Je sentais pour Oedipe une amitié sévère ;
Oedipe est vertueux, sa vertu m'était chère ;
Mon cœur avec plaisir le voyait élevé
Au trône des thébains qu'il avait conservé.
Cependant sur ses pas aux autels entraînée,
Égine, je sentis dans mon âme étonnée
Des transports inconnus que je ne conçus pas ;
Avec horreur enfin je me vis dans ses bras.
Cet hymen fut conclu sous un affreux augure ;
Égine, je voyais dans une nuit obscure,
Près d'Oedipe et de moi, je voyais des enfers
Les gouffres éternels à mes pieds entr'ouverts ;
De mon premier époux l'ombre pâle et sanglante
Dans cet abîme affreux paraissait menaçante ;
Il me montrait mon fils, ce fils qui dans mon flanc
Avait été formé de son malheureux sang ;
Ce fils dont ma pieuse et barbare injustice
Avait fait à nos dieux un secret sacrifice ;
De les suivre tous deux ils semblaient m'ordonner ;
Tous deux dans le Tartare ils semblaient m'entraîner.
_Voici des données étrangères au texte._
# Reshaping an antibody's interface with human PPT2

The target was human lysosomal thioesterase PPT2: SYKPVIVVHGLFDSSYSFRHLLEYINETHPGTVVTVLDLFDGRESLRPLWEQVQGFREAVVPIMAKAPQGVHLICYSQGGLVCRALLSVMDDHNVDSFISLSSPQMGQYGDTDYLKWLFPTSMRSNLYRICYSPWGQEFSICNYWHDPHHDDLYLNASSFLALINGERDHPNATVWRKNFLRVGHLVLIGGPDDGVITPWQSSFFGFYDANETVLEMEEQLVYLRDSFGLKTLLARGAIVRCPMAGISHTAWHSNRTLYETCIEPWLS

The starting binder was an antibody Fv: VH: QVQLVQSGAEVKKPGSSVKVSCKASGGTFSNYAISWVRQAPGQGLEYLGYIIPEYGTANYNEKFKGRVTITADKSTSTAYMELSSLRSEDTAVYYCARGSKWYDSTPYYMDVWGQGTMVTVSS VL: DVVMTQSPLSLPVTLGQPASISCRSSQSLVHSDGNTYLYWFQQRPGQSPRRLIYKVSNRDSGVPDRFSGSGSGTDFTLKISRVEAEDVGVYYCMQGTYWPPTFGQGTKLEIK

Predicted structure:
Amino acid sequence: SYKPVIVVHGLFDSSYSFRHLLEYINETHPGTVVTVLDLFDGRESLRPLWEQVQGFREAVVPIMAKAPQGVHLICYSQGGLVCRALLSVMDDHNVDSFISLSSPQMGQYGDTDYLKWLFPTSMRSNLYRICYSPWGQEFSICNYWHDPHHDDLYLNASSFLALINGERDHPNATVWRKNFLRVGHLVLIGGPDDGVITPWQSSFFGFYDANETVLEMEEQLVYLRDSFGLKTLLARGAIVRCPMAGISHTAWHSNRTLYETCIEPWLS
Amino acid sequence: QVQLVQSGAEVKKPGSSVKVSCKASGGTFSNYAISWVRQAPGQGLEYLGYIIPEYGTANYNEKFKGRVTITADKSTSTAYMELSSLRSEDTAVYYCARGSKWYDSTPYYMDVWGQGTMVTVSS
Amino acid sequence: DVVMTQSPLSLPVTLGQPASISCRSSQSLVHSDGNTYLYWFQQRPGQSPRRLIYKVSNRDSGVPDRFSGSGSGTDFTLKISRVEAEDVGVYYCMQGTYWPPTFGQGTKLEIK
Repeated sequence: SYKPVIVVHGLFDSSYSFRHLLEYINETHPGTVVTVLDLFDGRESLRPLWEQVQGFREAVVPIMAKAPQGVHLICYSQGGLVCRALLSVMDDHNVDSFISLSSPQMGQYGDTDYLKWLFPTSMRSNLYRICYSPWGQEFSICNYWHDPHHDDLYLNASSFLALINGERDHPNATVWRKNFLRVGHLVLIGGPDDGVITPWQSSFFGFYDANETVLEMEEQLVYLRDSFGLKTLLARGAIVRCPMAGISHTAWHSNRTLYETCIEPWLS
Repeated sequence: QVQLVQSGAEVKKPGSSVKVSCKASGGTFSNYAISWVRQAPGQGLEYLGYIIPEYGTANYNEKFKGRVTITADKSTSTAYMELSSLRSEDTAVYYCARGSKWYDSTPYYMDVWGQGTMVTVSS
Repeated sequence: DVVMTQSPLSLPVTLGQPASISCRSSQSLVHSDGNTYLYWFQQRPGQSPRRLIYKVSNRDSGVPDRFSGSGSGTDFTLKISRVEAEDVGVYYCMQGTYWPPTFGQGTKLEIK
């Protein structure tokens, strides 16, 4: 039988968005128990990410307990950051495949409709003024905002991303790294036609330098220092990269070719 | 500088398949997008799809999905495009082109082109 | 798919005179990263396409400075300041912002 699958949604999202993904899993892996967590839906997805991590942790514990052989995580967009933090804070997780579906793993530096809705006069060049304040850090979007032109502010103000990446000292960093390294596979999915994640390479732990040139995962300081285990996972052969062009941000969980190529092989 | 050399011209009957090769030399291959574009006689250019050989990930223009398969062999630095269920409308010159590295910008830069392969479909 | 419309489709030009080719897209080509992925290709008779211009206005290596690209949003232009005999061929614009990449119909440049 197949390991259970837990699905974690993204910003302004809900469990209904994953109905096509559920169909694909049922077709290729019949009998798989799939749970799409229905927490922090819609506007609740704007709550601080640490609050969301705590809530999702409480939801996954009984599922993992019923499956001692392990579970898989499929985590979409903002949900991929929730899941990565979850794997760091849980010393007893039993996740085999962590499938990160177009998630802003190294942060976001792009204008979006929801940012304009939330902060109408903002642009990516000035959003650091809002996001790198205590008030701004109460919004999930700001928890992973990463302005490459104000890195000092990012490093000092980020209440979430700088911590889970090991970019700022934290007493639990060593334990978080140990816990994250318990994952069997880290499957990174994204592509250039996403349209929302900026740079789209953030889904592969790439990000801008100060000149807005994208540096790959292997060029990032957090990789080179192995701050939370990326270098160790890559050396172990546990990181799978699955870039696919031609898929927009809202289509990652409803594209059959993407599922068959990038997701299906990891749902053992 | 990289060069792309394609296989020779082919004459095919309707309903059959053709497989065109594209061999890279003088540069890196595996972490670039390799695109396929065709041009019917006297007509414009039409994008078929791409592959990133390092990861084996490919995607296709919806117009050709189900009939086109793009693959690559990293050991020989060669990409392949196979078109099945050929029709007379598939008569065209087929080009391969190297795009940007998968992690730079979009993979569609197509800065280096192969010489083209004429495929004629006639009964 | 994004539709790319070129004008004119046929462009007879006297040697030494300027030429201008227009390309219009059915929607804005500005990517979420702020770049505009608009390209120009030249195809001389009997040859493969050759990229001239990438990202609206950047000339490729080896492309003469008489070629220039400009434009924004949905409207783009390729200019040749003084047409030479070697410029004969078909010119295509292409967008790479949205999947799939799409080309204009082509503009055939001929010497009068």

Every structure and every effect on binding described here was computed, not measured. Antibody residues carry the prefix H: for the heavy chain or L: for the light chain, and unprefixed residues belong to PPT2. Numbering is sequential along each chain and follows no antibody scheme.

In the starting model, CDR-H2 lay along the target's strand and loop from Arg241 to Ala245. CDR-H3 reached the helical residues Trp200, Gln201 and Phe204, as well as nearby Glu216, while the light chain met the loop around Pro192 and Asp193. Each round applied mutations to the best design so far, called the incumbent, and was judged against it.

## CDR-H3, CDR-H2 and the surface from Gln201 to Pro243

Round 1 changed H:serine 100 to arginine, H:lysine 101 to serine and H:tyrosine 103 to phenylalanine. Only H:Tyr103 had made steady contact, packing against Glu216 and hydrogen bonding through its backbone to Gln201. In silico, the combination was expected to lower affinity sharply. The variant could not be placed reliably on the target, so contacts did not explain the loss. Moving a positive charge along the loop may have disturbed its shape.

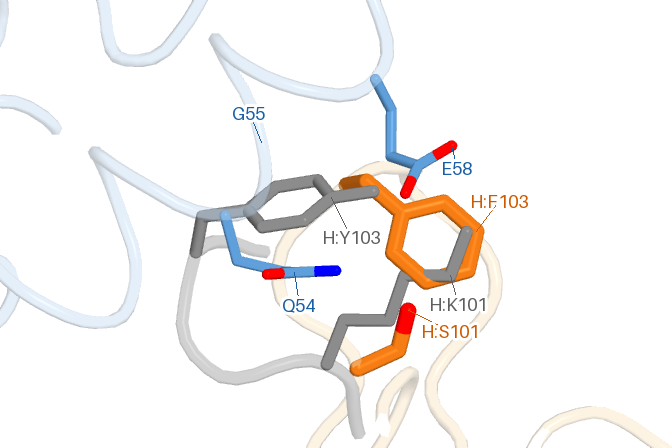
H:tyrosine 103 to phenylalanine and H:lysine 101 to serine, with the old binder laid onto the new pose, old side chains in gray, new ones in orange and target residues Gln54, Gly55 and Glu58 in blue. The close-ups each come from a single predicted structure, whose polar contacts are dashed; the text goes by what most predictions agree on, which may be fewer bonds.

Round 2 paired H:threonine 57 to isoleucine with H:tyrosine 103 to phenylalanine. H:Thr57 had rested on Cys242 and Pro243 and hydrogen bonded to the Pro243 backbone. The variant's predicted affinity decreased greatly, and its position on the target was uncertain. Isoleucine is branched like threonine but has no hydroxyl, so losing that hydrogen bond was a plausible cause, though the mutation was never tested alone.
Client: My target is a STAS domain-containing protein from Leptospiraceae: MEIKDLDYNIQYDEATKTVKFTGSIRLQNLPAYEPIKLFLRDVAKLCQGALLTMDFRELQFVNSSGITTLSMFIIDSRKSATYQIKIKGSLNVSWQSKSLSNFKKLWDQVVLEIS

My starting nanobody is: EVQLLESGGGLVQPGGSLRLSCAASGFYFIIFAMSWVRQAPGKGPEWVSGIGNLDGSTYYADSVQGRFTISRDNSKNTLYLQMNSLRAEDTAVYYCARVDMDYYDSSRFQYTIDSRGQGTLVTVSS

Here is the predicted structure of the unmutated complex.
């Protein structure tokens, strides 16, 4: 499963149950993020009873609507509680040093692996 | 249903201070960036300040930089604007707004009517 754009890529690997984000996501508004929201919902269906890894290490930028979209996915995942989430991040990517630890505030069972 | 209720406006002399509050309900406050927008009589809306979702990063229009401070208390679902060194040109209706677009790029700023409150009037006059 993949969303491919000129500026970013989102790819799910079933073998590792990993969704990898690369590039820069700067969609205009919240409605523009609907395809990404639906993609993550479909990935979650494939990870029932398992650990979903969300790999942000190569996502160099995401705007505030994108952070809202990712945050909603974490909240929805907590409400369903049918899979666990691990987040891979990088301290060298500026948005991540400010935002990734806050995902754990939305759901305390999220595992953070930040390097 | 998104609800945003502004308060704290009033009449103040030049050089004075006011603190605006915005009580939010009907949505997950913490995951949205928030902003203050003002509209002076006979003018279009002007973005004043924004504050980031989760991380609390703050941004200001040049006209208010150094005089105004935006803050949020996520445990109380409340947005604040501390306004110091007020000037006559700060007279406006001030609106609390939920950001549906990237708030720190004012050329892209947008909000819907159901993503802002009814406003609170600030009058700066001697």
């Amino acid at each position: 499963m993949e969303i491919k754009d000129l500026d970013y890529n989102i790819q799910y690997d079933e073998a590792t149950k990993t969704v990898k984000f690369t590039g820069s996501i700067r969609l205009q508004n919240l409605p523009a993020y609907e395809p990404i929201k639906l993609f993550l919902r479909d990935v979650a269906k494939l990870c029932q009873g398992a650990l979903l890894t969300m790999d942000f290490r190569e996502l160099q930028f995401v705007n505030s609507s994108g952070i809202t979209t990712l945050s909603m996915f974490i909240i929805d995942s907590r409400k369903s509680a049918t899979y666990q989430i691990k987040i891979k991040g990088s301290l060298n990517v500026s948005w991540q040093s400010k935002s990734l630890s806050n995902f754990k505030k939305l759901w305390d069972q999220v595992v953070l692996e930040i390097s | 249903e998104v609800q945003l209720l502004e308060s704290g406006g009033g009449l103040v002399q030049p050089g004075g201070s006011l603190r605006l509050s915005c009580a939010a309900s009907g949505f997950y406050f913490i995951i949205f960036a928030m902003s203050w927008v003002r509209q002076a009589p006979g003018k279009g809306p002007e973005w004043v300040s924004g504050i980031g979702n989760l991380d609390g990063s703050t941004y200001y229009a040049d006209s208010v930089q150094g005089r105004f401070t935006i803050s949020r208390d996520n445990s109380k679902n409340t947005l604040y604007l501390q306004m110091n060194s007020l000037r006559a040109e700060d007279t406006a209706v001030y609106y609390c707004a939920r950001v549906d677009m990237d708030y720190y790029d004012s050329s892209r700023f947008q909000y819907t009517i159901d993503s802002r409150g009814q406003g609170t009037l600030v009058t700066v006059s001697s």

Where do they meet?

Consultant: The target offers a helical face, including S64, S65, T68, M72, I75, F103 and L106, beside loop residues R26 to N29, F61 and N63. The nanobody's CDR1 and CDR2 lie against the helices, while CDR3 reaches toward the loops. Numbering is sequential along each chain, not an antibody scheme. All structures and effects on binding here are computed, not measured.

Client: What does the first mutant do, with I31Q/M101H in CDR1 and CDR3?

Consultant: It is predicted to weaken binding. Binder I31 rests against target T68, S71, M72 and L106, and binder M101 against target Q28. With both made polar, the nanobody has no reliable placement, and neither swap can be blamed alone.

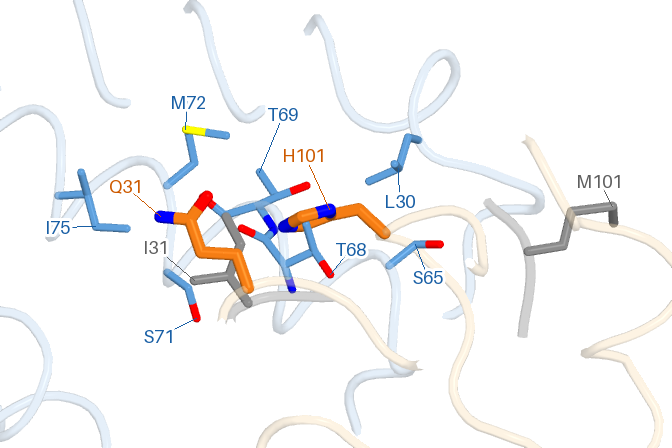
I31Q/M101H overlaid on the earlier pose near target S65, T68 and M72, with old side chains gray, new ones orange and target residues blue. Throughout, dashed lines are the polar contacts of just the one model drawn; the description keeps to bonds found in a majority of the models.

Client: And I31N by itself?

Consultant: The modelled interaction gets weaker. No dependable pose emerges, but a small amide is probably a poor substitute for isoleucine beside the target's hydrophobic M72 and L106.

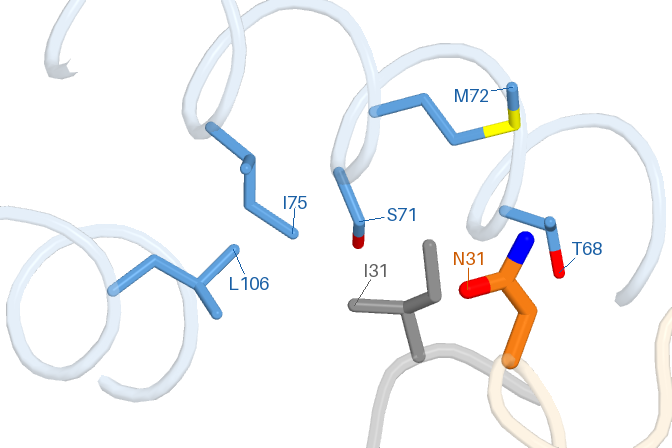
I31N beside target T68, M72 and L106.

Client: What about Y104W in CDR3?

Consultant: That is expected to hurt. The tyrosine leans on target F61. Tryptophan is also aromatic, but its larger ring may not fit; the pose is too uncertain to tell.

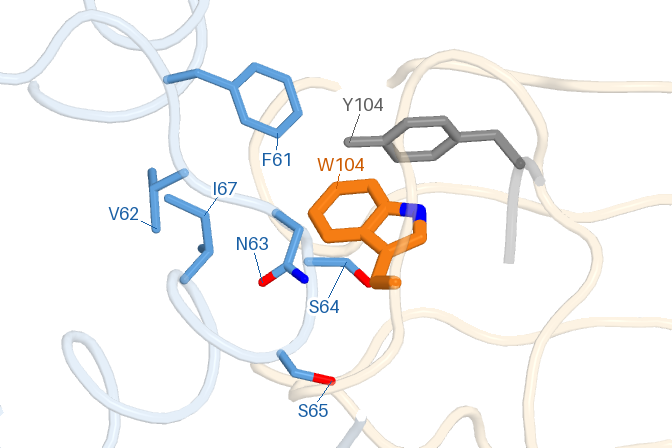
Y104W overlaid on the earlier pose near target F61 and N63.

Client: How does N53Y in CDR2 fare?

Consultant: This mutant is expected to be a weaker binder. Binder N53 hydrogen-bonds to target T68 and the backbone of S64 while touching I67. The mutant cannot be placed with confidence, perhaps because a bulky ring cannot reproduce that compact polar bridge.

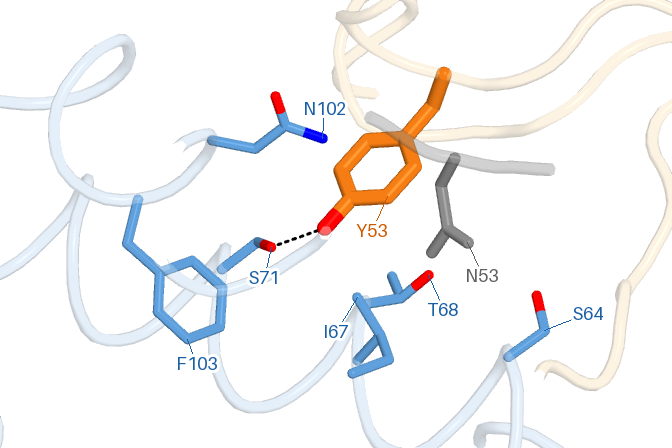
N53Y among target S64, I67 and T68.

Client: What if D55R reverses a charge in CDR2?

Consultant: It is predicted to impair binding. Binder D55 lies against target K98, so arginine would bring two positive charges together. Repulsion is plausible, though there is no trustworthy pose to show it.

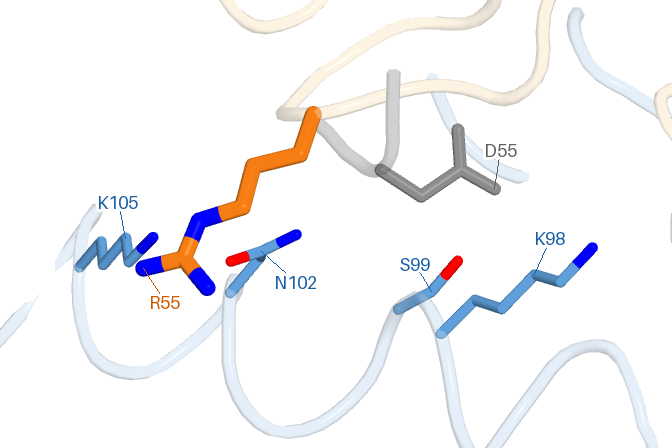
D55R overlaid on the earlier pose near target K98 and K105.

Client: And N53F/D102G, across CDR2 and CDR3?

De sentiments confus mon âme possédée
Se présentait toujours cette effroyable idée ;
Et Philoctète encor trop présent dans mon cœur
De ce trouble fatal augmentait la terreur.

Égine
J'entends du bruit, on vient, je le vois qui s'avance.

Jocaste
C'est lui-même ; je tremble : évitons sa présence.